Once the line containing "All complexes described" is found in the entries below, reproduce it and every line after it, stopping at and including the line containing "## Helix 2 beside target F80 and K84"; reproduce nothing else, and keep each line exact.

(Saved data entries)
*** Begin section ***

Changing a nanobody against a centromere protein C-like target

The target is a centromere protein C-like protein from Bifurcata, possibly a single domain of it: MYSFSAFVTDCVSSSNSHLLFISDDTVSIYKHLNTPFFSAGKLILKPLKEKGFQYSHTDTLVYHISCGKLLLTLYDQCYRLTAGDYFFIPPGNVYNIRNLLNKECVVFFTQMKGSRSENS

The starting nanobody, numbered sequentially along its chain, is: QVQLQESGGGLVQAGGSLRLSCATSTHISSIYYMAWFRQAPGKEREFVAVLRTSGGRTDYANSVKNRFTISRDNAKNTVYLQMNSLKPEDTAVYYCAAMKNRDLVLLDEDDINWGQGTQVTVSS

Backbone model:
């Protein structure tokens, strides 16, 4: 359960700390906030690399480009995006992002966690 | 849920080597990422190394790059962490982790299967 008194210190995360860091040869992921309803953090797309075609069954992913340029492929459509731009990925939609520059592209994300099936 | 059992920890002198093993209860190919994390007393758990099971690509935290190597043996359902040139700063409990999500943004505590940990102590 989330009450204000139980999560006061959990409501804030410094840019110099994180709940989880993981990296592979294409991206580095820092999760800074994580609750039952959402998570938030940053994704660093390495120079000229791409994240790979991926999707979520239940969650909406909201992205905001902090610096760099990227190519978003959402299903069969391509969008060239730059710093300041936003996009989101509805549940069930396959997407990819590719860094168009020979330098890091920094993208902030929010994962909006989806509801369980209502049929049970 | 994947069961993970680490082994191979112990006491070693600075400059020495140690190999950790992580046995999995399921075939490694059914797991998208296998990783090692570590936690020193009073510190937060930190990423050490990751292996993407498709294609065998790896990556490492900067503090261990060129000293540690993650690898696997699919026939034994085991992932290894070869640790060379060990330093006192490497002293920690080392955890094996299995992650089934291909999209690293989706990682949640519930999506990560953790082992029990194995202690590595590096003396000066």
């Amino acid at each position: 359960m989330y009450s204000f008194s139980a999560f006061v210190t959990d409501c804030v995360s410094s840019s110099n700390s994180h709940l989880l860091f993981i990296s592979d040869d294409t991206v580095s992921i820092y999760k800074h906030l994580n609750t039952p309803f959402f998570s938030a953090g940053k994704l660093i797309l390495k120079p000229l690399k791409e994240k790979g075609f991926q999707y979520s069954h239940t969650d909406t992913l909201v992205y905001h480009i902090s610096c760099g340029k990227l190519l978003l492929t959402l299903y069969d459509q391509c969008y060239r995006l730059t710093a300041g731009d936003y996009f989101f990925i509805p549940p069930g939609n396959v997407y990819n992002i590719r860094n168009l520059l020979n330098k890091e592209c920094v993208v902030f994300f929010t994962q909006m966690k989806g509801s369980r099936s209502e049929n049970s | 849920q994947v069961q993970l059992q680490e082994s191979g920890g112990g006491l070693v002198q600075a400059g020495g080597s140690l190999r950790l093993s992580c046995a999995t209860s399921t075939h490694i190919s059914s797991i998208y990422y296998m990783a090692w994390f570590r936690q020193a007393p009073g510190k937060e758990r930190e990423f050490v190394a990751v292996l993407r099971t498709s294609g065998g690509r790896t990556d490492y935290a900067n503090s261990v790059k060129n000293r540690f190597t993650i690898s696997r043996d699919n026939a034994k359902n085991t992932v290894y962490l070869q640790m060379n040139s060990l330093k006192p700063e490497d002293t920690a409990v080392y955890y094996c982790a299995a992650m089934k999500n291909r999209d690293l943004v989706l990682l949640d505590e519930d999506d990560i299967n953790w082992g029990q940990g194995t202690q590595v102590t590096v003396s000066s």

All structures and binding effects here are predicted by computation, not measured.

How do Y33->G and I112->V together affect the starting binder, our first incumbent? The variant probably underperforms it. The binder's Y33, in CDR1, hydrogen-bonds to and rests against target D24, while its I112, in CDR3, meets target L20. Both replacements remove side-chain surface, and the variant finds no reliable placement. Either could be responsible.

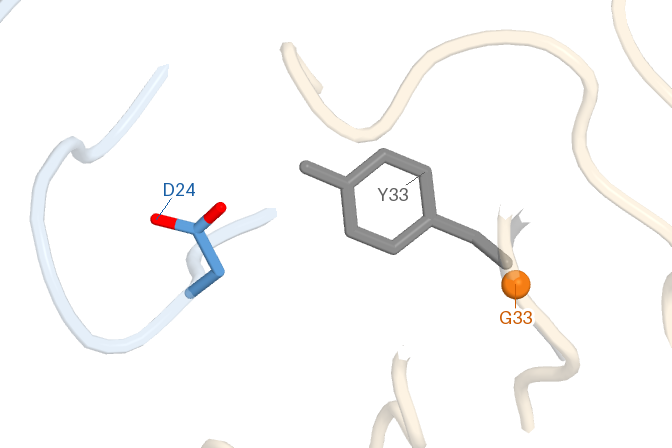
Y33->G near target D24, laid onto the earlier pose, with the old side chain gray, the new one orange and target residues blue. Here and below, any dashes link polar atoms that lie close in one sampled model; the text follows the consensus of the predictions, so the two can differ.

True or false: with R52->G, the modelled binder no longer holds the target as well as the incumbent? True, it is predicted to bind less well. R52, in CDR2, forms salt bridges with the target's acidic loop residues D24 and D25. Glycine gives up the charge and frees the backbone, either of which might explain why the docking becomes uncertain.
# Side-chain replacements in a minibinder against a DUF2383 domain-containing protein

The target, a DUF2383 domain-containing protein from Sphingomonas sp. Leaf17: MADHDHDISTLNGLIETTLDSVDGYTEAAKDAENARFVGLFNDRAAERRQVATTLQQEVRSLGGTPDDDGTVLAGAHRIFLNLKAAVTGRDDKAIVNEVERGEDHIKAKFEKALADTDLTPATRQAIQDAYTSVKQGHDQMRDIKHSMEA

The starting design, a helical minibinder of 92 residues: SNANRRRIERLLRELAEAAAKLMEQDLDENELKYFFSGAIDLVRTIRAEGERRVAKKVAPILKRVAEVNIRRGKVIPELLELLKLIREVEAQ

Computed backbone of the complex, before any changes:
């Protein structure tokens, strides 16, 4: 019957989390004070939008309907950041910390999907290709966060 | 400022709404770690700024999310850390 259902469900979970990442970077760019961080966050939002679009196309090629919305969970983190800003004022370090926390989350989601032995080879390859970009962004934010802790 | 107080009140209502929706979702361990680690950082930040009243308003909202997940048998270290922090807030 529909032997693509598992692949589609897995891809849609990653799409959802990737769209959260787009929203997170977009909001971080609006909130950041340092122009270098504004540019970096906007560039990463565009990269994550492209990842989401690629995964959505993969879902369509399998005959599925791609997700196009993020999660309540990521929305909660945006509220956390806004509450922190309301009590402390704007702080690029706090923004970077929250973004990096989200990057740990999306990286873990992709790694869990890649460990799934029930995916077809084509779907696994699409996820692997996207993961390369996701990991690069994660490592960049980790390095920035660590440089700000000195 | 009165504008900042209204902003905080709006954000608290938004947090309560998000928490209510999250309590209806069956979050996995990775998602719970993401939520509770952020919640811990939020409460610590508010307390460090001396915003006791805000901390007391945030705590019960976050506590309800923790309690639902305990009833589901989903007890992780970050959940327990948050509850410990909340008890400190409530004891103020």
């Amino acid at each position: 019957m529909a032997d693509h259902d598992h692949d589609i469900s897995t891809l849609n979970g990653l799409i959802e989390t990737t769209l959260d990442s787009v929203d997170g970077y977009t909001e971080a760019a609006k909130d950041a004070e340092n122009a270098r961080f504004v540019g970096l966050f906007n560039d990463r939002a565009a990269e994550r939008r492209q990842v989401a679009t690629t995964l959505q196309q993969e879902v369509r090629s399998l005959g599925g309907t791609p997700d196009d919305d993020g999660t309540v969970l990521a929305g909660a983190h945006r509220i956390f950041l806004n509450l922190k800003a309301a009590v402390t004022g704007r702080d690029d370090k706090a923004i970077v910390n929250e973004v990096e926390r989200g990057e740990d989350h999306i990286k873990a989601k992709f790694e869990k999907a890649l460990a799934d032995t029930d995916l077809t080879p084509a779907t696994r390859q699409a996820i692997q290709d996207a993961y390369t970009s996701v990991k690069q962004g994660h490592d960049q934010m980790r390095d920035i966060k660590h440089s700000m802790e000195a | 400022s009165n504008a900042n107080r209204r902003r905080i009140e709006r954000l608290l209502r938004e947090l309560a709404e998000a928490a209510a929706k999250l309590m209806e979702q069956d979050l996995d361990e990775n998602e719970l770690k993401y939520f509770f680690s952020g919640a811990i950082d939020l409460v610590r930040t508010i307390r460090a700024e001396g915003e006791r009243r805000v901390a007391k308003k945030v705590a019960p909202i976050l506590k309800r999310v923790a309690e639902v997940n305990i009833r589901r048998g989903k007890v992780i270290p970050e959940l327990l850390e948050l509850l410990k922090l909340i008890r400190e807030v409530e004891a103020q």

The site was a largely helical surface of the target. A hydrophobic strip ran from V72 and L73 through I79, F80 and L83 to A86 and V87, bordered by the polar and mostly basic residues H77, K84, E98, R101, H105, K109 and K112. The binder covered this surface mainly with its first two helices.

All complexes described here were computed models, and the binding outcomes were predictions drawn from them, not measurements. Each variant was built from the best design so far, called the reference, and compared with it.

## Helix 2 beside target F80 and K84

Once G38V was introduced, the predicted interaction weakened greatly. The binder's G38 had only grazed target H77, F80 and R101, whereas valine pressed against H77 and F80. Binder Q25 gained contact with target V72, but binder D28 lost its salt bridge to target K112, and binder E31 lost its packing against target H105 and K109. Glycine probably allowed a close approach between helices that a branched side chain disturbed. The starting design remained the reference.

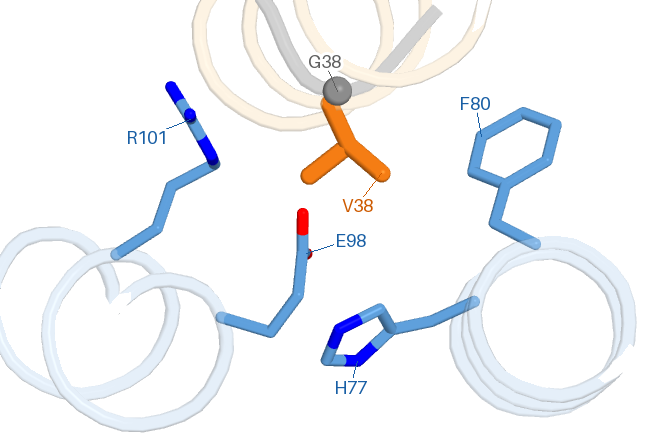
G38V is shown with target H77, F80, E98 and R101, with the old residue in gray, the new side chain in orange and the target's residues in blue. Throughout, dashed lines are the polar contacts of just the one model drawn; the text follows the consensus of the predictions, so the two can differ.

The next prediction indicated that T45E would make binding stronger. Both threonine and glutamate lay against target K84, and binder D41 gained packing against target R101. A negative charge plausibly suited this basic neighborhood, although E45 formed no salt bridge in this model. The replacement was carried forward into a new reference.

*** End section ***

> **EXERCISE OUTPUT**
All complexes described here were computed models, and the binding outcomes were predictions drawn from them, not measurements. Each variant was built from the best design so far, called the reference, and compared with it.

## Helix 2 beside target F80 and K84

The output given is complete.